◆ Problem requirements
Span requested from the data below: the line with "Colleague: Predicted affinity is lower." through the line with "Scientist: And A54N, in the second helix?", both included. Give only these lines again, exactly, and leave every picture out.

(Data items)
★ ★ ★ ★

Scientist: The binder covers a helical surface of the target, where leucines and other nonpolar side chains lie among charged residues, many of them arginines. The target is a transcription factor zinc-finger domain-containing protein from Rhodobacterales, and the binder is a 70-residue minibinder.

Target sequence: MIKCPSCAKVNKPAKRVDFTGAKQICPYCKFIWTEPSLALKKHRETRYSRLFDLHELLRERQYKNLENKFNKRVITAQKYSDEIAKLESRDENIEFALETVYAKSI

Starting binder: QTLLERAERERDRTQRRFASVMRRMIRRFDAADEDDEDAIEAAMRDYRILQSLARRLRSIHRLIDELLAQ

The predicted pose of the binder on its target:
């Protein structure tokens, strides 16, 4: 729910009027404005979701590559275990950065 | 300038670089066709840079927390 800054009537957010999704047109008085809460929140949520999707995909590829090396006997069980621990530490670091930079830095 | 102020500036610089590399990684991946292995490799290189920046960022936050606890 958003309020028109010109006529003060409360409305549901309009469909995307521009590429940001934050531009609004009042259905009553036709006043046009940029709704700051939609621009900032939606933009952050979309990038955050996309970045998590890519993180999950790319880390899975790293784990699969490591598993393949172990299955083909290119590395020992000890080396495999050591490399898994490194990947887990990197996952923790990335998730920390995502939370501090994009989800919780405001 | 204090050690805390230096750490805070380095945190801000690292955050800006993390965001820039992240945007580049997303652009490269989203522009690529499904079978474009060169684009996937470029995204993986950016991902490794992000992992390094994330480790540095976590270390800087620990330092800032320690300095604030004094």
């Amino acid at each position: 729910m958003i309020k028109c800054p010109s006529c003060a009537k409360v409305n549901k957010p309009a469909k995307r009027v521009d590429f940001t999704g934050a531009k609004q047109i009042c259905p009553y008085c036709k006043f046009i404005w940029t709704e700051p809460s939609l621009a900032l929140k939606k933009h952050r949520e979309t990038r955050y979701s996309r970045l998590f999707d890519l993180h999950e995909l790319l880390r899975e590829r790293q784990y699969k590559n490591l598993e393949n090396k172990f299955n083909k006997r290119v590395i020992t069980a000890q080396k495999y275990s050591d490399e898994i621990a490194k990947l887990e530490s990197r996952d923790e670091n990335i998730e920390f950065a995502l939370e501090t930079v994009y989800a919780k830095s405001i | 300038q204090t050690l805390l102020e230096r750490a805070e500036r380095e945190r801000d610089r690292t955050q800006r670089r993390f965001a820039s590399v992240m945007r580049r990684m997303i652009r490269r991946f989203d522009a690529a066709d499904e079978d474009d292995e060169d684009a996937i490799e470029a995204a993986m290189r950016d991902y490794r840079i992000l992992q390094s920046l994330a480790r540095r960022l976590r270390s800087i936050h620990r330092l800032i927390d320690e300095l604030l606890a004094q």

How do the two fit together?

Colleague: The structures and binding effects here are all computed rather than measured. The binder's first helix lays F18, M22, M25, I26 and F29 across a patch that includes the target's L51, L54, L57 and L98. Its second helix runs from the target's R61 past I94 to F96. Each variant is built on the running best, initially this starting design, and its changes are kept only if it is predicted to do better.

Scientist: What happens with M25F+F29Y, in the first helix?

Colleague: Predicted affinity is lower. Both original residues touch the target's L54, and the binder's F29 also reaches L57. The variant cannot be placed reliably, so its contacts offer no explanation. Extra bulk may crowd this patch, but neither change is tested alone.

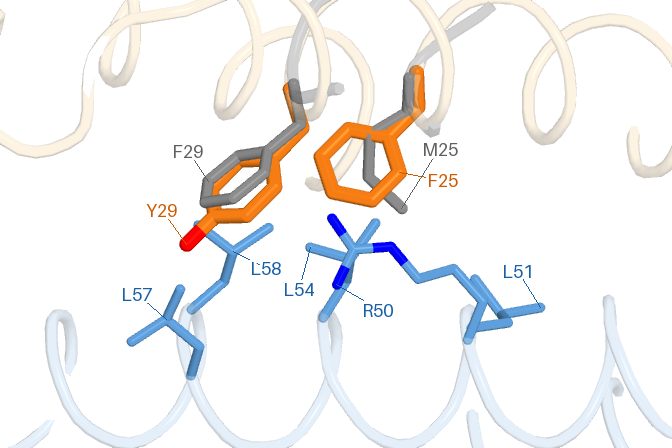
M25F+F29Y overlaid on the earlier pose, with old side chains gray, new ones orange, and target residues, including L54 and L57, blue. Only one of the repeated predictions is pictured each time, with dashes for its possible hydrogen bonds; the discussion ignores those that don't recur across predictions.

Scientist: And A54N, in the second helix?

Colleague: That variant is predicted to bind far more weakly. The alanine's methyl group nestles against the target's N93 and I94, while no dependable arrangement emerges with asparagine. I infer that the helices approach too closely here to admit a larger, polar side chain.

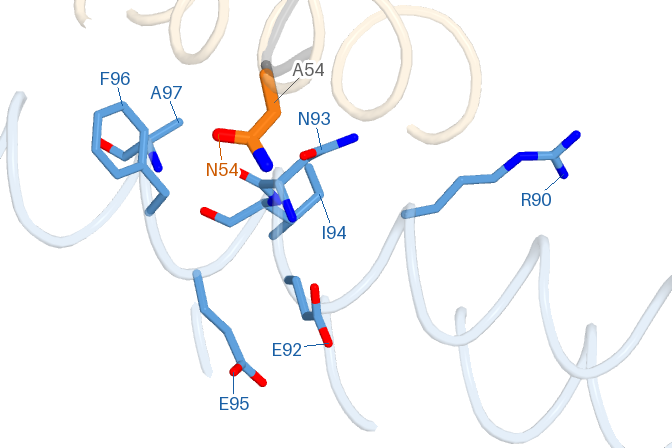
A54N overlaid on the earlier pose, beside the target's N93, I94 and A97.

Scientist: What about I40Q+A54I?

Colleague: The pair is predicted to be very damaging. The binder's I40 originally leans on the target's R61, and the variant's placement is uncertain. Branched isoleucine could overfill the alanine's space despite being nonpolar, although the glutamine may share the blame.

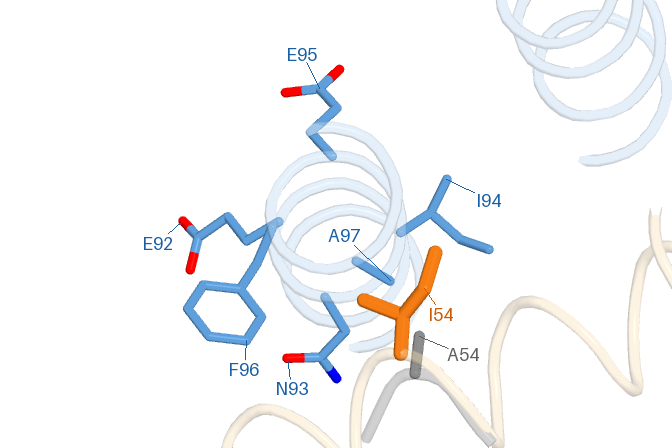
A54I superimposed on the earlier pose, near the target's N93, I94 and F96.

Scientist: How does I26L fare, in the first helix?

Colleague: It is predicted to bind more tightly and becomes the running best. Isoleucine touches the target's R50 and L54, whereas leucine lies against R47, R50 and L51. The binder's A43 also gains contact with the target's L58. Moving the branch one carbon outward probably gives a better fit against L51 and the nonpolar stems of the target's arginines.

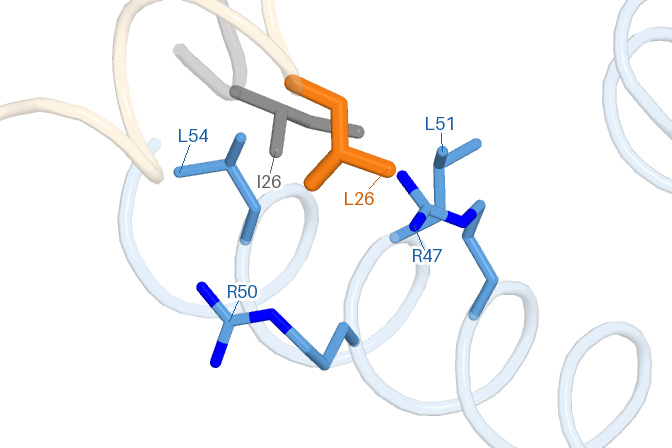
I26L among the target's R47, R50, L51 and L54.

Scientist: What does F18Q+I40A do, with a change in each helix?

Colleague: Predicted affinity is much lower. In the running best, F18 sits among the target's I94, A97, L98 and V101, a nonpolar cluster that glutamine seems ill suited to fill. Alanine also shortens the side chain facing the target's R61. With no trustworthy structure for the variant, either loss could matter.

★ ★ ★ ★

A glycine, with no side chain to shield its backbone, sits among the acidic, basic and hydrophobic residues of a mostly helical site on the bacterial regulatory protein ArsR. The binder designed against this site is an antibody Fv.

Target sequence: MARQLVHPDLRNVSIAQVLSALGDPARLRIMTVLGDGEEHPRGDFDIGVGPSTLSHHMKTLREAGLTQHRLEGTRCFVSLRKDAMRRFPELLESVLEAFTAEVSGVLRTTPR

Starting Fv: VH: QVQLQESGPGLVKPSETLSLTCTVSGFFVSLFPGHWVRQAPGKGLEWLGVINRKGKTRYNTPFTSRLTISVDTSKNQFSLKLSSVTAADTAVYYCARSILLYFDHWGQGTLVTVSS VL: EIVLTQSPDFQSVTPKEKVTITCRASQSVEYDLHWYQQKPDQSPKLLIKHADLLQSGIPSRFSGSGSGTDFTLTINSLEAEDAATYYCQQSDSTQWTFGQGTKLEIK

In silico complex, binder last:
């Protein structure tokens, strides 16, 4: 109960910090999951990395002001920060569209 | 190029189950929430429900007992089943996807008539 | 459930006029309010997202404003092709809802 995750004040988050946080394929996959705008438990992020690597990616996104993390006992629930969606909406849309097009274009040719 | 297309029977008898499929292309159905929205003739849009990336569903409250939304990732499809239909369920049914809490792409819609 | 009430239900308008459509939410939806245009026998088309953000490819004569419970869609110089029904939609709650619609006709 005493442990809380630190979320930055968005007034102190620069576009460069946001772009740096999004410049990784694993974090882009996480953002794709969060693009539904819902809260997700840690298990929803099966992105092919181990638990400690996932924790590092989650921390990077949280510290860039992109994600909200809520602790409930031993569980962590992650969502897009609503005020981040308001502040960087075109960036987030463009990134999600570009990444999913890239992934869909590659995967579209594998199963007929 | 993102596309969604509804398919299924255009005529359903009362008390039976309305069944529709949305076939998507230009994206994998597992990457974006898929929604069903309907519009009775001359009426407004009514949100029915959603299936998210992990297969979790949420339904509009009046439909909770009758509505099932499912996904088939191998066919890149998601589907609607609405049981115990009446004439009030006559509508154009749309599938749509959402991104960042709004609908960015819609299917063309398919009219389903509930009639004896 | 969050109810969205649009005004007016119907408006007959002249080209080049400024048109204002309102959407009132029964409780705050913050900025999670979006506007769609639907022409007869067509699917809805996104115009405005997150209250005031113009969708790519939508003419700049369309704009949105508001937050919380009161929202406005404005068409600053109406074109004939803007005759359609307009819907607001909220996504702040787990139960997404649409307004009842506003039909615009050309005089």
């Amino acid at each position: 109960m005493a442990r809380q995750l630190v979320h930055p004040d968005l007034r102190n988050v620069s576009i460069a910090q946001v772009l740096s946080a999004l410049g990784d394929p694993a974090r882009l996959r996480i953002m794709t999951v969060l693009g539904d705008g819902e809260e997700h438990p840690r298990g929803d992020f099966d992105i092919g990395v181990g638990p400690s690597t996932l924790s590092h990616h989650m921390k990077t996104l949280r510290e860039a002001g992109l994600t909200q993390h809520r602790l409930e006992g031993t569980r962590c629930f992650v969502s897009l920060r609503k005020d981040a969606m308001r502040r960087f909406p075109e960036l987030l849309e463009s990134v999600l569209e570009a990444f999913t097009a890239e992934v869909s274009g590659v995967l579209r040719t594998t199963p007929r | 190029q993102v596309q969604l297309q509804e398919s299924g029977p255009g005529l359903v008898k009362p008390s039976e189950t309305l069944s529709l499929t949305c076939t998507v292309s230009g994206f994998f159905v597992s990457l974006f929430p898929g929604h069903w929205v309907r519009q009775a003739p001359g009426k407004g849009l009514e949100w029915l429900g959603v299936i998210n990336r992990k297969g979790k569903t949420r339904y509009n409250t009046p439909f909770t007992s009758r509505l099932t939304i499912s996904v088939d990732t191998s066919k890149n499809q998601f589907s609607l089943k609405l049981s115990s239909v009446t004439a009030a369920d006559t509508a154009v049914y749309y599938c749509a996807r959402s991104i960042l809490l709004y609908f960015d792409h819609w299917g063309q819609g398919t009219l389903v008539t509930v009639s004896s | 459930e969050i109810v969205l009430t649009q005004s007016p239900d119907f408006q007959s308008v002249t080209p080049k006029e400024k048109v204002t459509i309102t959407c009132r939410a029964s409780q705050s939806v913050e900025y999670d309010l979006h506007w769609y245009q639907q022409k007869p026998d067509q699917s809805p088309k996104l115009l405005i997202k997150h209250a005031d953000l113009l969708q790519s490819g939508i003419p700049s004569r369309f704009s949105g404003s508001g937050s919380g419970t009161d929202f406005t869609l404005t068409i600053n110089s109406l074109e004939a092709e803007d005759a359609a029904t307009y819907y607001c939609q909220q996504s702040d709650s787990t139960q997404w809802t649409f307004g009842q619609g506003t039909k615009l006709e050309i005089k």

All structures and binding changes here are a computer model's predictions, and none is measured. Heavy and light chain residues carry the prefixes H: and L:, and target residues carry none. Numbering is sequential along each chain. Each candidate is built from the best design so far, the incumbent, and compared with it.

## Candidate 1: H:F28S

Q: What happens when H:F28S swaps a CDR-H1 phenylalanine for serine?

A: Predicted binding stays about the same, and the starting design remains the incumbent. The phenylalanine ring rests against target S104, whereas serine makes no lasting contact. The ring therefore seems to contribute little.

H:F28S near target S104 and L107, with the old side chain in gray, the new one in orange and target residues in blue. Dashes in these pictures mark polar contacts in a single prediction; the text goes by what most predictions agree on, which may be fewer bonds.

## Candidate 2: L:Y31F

★ ★ ★ ★

◆ Written answer
Colleague: Predicted affinity is lower. Both original residues touch the target's L54, and the binder's F29 also reaches L57. The variant cannot be placed reliably, so its contacts offer no explanation. Extra bulk may crowd this patch, but neither change is tested alone.

M25F+F29Y overlaid on the earlier pose, with old side chains gray, new ones orange, and target residues, including L54 and L57, blue. Only one of the repeated predictions is pictured each time, with dashes for its possible hydrogen bonds; the discussion ignores those that don't recur across predictions.

Scientist: And A54N, in the second helix?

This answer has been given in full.